Em primeiro lugar, é indubitável que a questão constitucional e a sua aplicação estejam entre as causas do problema. Segundo o filósofo Aristóteles, a política deve ser utilizada de modo que, por meio da justiça, o equilíbrio seja alcançado na sociedade. De maneira análoga, é possível perceber que, no Brasil, a falta de incentivos governamentais, no que concerne à garantia de assistência médica qualificada antes da concepção da criança, rompe essa harmonia. Mediante dados divulgados pelo “Jornal El País”, em 2017, o Reino Unido investiu na educação e no acesso generalizado à contraceptivos gratuitos e, por consequência, a taxa de gravidez na adolescência declinou. Dado ao exposto, nota-se a relevância de políticas públicas bem planejadas para impactar no cumprimento das diretrizes propostas pela DUDH, no qual inclui equidade constitucional enquanto direito personalíssimo.
Ademais, destaca-se a omissão de educação sexual como fator impulsionador do problema. De acordo com o filósofo Durkheim, o fato social é uma maneira de agir e de pensar dotada de exterioridade, coercitividade e generalidade. Nesse ínterim, observa-se que embora já tenham sido adotadas ações sociais para a redução da gravidez na adolescência no Brasil (camisinha gratuita etc.), como mostra a ONU, a escassez de programas que visem o planejamento reprodutivo, entre os jovens, ainda permeia o âmbito social. Em virtude disso, há o reflexo na sociedade, uma vez que depaupera o progresso do Objetivo de Desenvolvimento Social (ODS) número 1, que refere-se à eliminação da pobreza e, com isso, os índices de vulnerabilidade econômica serão deflagrados. Logo, tal fato representa um retrocesso para os cidadãos, pois eles estão à mercê de políticas públicas negligentes.

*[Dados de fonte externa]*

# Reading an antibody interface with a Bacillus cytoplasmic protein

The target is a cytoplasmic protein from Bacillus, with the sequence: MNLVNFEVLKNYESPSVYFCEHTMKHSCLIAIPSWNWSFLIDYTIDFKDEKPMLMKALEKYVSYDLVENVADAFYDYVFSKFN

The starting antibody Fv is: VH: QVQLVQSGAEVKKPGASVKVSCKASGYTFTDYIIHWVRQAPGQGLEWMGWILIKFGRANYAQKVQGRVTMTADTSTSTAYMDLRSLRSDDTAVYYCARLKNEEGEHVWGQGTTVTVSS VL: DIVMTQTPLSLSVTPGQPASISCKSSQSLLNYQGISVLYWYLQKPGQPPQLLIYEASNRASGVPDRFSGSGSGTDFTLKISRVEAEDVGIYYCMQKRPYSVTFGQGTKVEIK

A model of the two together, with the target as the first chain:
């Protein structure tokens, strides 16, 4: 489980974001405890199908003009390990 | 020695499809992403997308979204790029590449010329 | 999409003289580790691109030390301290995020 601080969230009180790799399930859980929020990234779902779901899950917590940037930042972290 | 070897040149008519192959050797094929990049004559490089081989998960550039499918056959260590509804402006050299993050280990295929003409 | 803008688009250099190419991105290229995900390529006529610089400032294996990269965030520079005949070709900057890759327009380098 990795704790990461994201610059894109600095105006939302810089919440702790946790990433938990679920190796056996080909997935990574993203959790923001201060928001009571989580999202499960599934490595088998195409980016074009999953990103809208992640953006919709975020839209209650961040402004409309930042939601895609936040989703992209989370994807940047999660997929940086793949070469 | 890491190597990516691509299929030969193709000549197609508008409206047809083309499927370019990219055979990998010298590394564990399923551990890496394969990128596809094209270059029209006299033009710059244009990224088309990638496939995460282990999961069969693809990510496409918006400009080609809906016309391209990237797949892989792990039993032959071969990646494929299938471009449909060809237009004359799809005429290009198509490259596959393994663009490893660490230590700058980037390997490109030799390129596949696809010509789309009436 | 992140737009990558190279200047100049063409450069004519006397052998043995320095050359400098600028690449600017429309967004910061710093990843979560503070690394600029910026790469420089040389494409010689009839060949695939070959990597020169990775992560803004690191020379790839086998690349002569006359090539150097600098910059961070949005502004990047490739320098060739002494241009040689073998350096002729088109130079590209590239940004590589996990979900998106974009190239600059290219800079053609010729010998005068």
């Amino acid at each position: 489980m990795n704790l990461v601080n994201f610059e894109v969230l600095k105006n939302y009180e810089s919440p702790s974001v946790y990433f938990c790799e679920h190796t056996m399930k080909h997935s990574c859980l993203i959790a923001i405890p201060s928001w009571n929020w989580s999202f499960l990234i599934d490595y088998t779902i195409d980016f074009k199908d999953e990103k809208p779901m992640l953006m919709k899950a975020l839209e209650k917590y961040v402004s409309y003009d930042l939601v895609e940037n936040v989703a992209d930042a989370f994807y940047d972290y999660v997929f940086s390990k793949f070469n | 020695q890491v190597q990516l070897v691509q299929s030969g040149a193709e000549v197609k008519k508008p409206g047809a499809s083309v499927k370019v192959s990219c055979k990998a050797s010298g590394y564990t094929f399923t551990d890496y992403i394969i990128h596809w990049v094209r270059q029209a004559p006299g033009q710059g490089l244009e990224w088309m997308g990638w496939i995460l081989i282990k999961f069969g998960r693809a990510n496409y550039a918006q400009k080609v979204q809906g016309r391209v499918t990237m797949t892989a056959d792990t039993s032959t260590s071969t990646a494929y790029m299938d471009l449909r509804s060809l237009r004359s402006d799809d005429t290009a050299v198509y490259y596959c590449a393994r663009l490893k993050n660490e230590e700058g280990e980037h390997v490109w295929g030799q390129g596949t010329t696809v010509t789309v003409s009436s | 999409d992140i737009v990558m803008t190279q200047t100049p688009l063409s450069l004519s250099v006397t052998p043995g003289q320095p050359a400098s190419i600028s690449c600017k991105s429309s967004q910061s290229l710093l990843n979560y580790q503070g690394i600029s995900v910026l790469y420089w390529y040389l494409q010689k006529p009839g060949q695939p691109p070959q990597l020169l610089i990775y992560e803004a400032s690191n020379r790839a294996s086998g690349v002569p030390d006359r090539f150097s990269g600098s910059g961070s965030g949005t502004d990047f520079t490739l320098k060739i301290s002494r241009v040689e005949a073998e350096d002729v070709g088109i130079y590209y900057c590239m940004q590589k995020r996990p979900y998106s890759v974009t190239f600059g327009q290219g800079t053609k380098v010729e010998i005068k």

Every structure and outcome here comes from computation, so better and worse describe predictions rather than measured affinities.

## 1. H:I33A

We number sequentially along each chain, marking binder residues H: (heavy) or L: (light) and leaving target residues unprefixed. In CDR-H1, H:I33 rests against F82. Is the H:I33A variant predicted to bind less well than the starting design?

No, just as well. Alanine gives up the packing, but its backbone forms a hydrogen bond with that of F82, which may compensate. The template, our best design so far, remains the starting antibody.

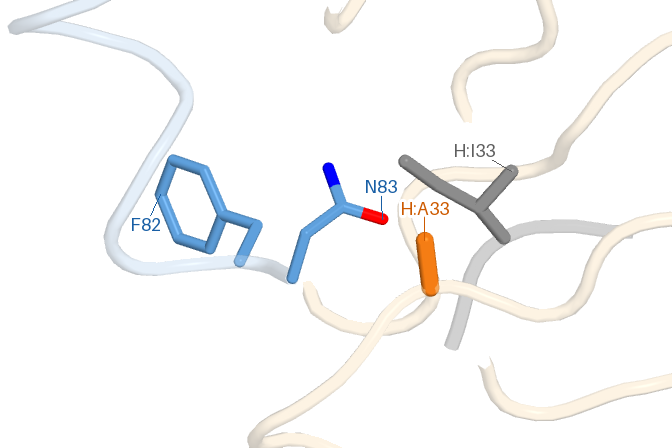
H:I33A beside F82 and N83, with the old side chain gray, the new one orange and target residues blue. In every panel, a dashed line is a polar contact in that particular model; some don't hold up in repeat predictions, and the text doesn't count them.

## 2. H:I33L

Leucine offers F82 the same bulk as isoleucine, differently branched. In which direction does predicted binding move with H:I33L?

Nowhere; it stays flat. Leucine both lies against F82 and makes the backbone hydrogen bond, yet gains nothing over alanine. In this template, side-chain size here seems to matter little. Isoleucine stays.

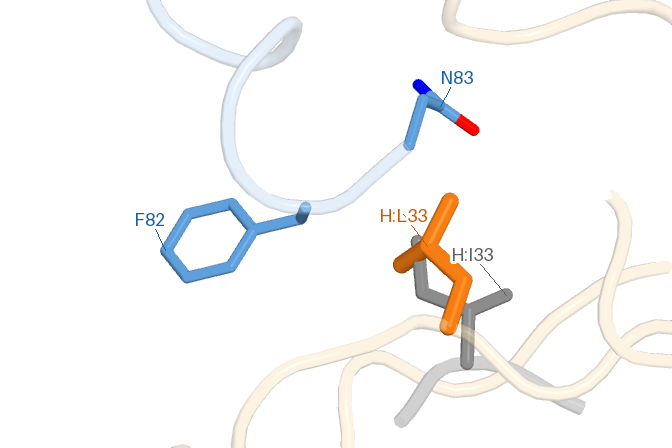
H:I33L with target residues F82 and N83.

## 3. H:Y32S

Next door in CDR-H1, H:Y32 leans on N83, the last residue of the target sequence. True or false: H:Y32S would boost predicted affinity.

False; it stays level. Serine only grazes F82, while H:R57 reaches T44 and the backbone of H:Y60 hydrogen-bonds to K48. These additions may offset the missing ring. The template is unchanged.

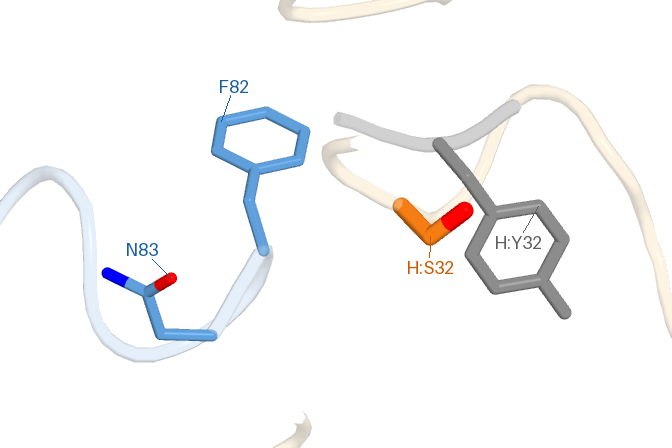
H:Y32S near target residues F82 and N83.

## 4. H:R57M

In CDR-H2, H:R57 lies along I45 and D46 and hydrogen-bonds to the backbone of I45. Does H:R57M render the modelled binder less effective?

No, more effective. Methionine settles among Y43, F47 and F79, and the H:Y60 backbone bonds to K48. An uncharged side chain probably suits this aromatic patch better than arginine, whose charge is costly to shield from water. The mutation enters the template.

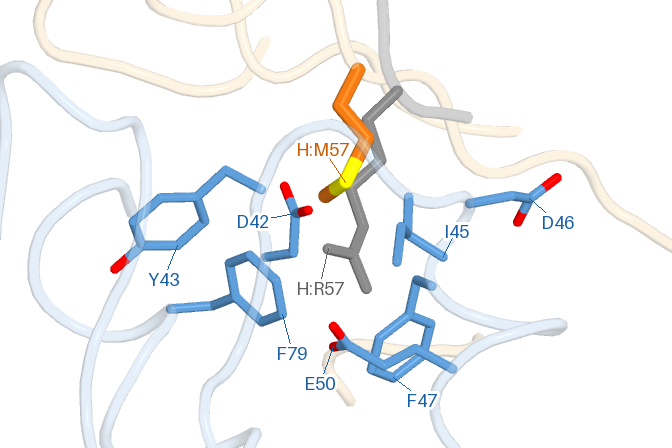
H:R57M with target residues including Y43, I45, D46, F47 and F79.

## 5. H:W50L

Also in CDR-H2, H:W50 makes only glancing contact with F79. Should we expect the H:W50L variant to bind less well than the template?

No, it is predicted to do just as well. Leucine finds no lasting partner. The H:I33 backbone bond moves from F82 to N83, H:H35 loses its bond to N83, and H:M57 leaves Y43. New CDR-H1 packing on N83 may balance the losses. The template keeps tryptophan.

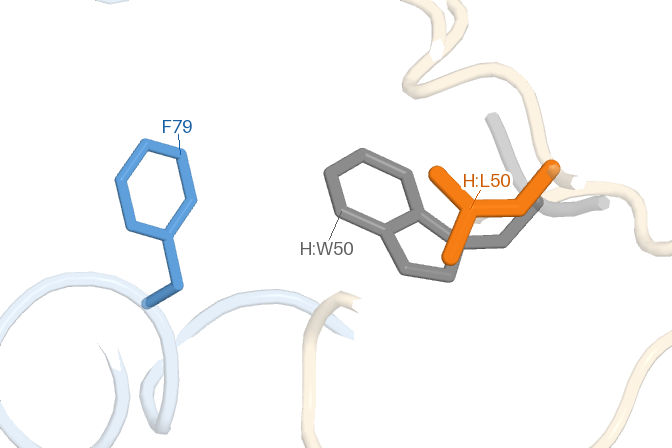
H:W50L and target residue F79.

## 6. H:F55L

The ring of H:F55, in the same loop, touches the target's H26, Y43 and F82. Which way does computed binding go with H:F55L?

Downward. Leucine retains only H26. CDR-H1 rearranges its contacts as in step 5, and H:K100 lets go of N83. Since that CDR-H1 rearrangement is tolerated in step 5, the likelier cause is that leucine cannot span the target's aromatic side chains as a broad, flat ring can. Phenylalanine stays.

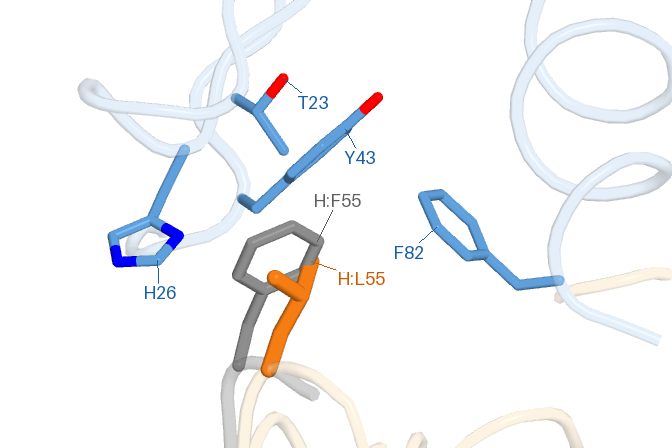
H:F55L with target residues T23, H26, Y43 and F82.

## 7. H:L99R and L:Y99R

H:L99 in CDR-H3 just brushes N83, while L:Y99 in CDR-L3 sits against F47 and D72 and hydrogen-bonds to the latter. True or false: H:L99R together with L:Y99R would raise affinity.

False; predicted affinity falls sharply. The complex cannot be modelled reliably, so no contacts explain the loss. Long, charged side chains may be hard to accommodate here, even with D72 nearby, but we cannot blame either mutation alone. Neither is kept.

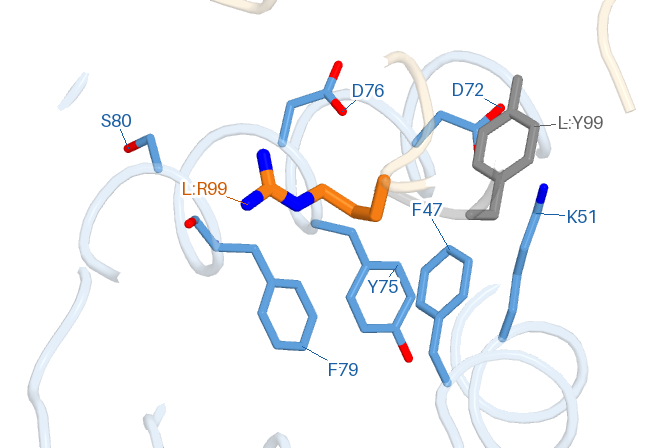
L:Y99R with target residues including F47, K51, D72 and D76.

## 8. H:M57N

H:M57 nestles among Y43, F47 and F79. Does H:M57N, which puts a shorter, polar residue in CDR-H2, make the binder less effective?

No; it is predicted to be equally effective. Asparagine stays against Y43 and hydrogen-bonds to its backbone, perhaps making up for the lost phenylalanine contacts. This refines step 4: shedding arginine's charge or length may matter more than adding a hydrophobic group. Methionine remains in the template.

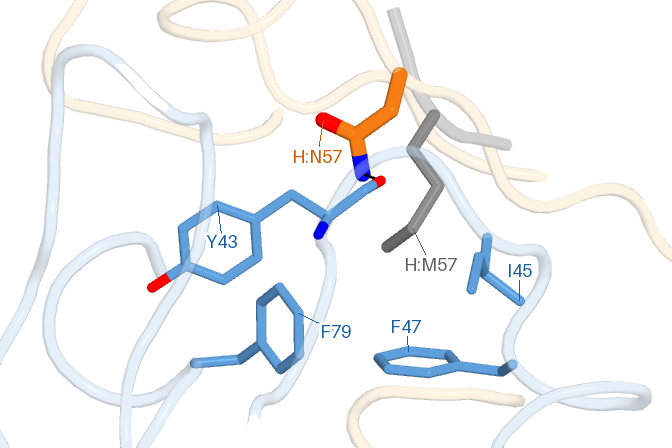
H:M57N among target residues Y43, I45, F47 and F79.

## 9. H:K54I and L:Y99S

Portanto, percebe-se que ainda há entraves para mitigar a gravidez precoce no Brasil. Dessa forma, faz-se necessário que a ONU, em parceria com o governo, crie, por via de processo seletivo, uma comissão com profissionais capacitados (enfermeiros etc.), a fim de buscar, diante dos governantes, a execução das diretrizes do DUDH. Destarte, com a finalidade de endossar o direito à saúde pública de qualidade para os adolescentes. Outrossim, a ONU deve, por intermédio de verbas públicas, investir em programas de planejamento reprodutivo (feitos médicos aliados ao governo) para os jovens. Assim, com o objetivo de que eles tenham condições para absterem-se de uma gravidez extemporânea.